Task instructions
The word "docking" marks the lines to report; pull each of them from the listing.

Input for this task
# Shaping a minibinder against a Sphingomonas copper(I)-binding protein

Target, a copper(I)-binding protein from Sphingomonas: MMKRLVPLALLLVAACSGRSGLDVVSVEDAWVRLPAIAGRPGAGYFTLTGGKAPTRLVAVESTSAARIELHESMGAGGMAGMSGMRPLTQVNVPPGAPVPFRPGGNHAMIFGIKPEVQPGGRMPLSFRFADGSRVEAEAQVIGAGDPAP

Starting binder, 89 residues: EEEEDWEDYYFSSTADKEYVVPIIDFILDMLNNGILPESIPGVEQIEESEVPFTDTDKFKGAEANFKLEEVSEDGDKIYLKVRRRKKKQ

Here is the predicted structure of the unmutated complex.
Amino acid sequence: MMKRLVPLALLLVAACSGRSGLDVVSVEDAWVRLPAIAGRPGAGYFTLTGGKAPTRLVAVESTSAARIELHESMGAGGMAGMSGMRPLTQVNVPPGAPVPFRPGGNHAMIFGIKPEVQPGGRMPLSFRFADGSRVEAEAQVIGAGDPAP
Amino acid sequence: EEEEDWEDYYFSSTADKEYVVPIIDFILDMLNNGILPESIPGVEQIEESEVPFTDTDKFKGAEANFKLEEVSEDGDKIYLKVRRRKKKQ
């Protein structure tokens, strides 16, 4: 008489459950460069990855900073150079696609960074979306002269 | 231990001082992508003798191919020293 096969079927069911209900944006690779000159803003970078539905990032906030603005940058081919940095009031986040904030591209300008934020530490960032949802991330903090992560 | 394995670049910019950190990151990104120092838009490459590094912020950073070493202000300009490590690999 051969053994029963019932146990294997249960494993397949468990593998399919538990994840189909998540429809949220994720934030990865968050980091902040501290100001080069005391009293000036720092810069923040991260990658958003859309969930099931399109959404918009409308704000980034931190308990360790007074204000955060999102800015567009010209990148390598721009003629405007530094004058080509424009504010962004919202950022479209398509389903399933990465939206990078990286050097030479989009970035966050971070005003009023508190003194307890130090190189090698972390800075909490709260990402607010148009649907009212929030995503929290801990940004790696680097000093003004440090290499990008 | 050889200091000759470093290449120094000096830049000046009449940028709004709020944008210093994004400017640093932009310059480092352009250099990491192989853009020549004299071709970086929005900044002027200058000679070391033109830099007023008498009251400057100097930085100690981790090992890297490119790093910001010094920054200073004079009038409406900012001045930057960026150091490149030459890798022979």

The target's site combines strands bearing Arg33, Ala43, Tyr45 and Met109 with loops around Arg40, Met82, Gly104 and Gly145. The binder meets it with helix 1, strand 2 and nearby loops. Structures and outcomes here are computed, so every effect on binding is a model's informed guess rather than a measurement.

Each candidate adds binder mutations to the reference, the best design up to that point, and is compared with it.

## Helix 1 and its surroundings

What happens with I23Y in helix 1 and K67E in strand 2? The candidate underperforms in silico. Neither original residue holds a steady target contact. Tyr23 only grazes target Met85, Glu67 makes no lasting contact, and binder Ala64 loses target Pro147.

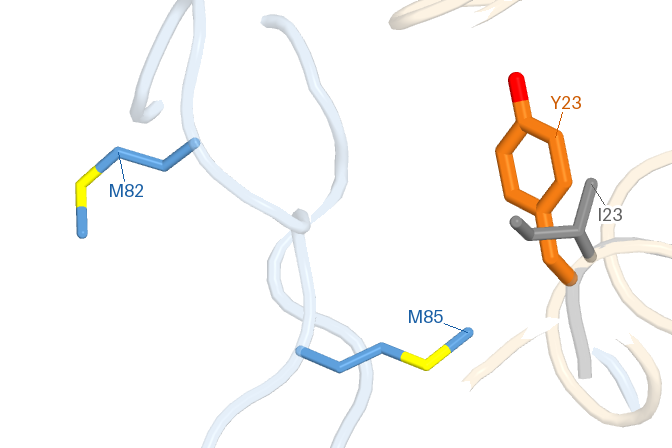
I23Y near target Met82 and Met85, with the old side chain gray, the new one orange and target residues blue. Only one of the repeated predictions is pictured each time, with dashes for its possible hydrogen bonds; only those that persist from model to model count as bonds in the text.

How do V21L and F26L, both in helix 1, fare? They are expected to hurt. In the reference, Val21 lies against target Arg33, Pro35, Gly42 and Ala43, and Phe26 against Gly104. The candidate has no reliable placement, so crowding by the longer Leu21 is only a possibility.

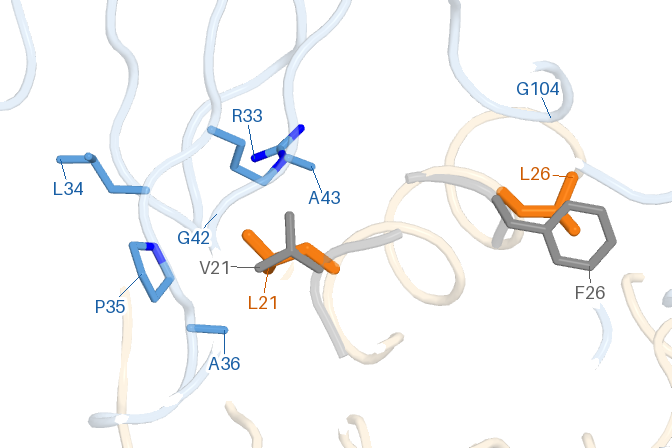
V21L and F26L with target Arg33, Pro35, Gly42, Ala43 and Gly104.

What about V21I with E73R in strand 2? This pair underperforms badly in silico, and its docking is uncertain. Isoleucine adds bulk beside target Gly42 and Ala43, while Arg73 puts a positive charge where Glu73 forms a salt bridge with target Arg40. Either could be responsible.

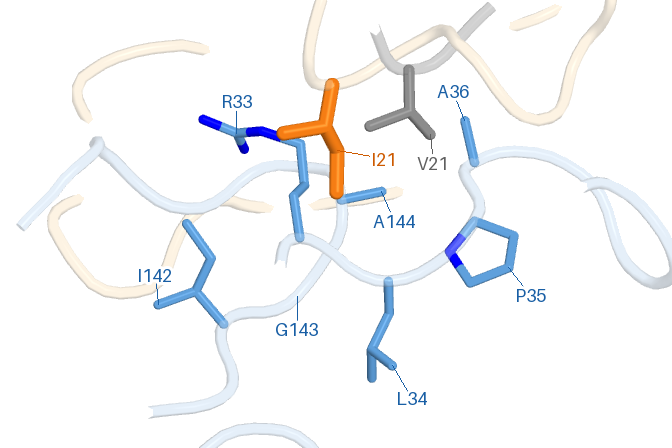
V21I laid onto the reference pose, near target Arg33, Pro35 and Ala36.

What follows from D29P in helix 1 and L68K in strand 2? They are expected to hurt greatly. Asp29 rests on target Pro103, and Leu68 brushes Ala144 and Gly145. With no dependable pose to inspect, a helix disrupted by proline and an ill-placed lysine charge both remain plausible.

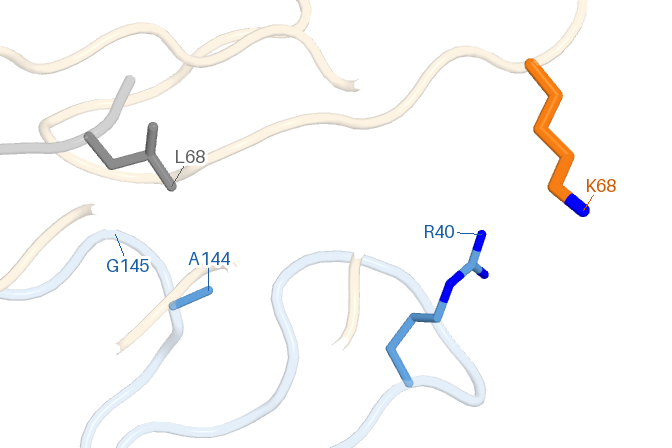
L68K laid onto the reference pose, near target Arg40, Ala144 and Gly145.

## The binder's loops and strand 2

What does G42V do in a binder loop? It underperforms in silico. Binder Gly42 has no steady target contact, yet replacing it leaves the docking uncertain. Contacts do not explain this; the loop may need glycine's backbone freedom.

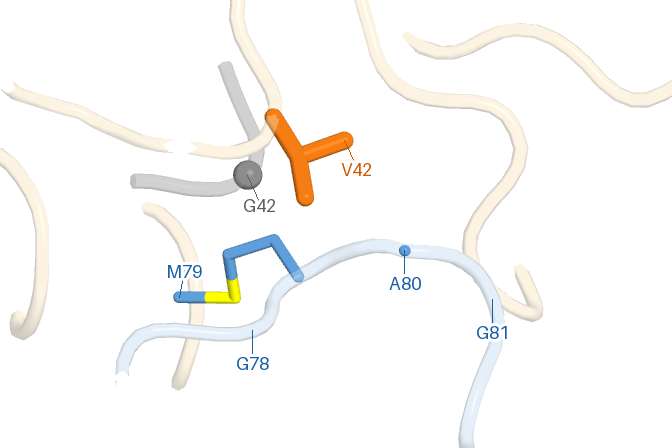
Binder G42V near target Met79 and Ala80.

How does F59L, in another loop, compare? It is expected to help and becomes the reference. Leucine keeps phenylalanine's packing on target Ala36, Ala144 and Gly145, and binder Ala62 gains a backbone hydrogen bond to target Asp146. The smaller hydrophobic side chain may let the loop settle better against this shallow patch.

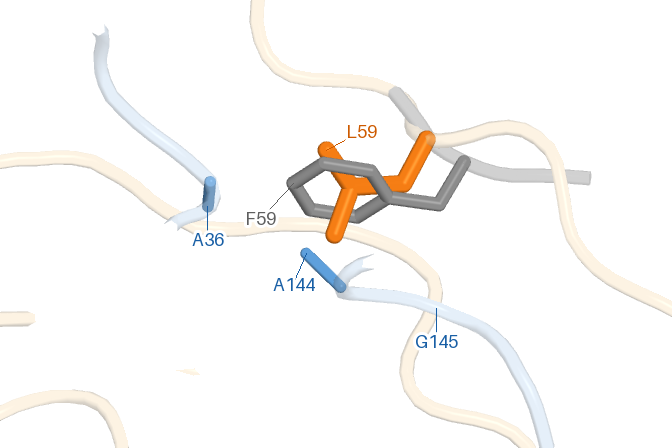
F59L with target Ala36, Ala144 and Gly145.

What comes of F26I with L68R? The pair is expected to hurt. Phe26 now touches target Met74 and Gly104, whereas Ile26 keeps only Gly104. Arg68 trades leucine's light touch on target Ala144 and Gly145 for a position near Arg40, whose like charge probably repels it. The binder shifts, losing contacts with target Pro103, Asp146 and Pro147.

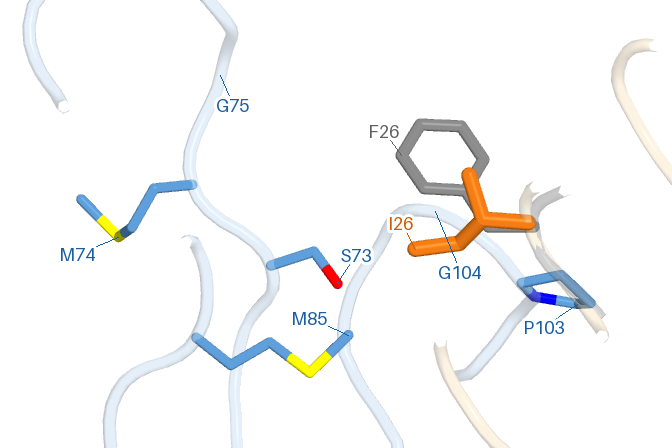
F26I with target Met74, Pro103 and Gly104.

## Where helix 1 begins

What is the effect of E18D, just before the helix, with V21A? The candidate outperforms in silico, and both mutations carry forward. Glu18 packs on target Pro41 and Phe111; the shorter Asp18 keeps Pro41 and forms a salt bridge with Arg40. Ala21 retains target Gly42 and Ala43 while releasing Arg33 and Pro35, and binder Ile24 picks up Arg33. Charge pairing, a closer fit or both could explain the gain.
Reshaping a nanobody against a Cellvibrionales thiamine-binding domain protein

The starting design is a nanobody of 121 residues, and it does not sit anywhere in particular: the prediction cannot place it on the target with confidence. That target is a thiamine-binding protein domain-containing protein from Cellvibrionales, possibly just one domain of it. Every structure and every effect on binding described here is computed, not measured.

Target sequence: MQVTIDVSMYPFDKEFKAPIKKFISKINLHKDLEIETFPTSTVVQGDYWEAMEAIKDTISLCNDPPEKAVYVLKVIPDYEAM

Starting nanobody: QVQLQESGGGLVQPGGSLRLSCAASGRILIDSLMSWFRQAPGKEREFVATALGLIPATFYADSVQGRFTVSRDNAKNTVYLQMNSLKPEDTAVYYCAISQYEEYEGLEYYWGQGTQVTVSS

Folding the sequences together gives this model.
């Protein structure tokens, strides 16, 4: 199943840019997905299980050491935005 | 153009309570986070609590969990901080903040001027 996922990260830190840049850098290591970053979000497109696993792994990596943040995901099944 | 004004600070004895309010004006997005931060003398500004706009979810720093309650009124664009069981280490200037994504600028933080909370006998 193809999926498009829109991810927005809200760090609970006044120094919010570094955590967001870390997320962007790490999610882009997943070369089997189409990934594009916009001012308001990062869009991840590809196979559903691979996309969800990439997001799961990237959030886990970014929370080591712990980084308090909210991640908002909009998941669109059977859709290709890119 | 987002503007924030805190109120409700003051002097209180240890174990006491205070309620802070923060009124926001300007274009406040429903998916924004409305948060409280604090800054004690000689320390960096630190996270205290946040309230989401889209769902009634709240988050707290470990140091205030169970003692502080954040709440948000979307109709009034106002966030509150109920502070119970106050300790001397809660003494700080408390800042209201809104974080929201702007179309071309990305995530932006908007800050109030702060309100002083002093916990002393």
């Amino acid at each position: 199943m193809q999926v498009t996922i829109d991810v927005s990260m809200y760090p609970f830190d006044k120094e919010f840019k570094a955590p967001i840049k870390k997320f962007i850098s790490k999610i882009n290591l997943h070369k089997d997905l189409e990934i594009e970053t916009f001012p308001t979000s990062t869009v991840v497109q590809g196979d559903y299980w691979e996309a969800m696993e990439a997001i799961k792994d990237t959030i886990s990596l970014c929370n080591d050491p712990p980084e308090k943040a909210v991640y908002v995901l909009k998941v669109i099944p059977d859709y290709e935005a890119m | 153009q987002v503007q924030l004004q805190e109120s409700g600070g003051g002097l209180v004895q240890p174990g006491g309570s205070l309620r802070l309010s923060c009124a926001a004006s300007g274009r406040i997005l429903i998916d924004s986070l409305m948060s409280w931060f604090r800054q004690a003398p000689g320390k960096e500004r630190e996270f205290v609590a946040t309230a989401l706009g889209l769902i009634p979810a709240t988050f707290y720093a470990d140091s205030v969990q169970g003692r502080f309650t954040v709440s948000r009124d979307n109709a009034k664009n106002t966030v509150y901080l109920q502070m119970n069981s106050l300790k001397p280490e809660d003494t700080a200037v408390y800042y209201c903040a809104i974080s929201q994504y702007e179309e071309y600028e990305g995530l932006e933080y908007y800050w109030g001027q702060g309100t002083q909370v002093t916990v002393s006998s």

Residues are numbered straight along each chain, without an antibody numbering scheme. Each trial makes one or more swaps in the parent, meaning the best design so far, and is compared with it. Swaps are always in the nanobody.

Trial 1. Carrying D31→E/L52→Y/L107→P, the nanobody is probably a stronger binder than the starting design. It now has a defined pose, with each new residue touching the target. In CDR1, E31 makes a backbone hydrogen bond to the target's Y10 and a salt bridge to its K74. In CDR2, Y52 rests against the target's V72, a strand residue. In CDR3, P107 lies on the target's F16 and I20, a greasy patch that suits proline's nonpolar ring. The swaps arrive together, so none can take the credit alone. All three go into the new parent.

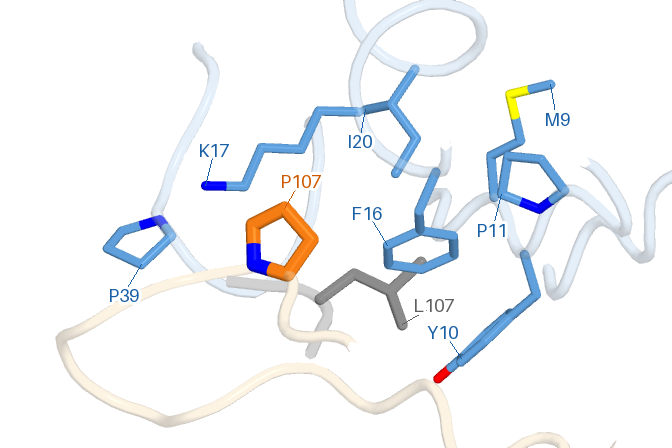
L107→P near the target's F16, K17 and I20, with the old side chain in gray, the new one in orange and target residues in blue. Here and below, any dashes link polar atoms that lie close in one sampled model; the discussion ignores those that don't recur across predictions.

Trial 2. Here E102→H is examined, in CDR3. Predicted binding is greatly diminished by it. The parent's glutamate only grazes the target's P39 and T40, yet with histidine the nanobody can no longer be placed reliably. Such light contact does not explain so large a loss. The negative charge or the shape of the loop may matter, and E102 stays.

Exercise result
What about V21I with E73R in strand 2? This pair underperforms badly in silico, and its docking is uncertain. Isoleucine adds bulk beside target Gly42 and Ala43, while Arg73 puts a positive charge where Glu73 forms a salt bridge with target Arg40. Either could be responsible.
What does G42V do in a binder loop? It underperforms in silico. Binder Gly42 has no steady target contact, yet replacing it leaves the docking uncertain. Contacts do not explain this; the loop may need glycine's backbone freedom.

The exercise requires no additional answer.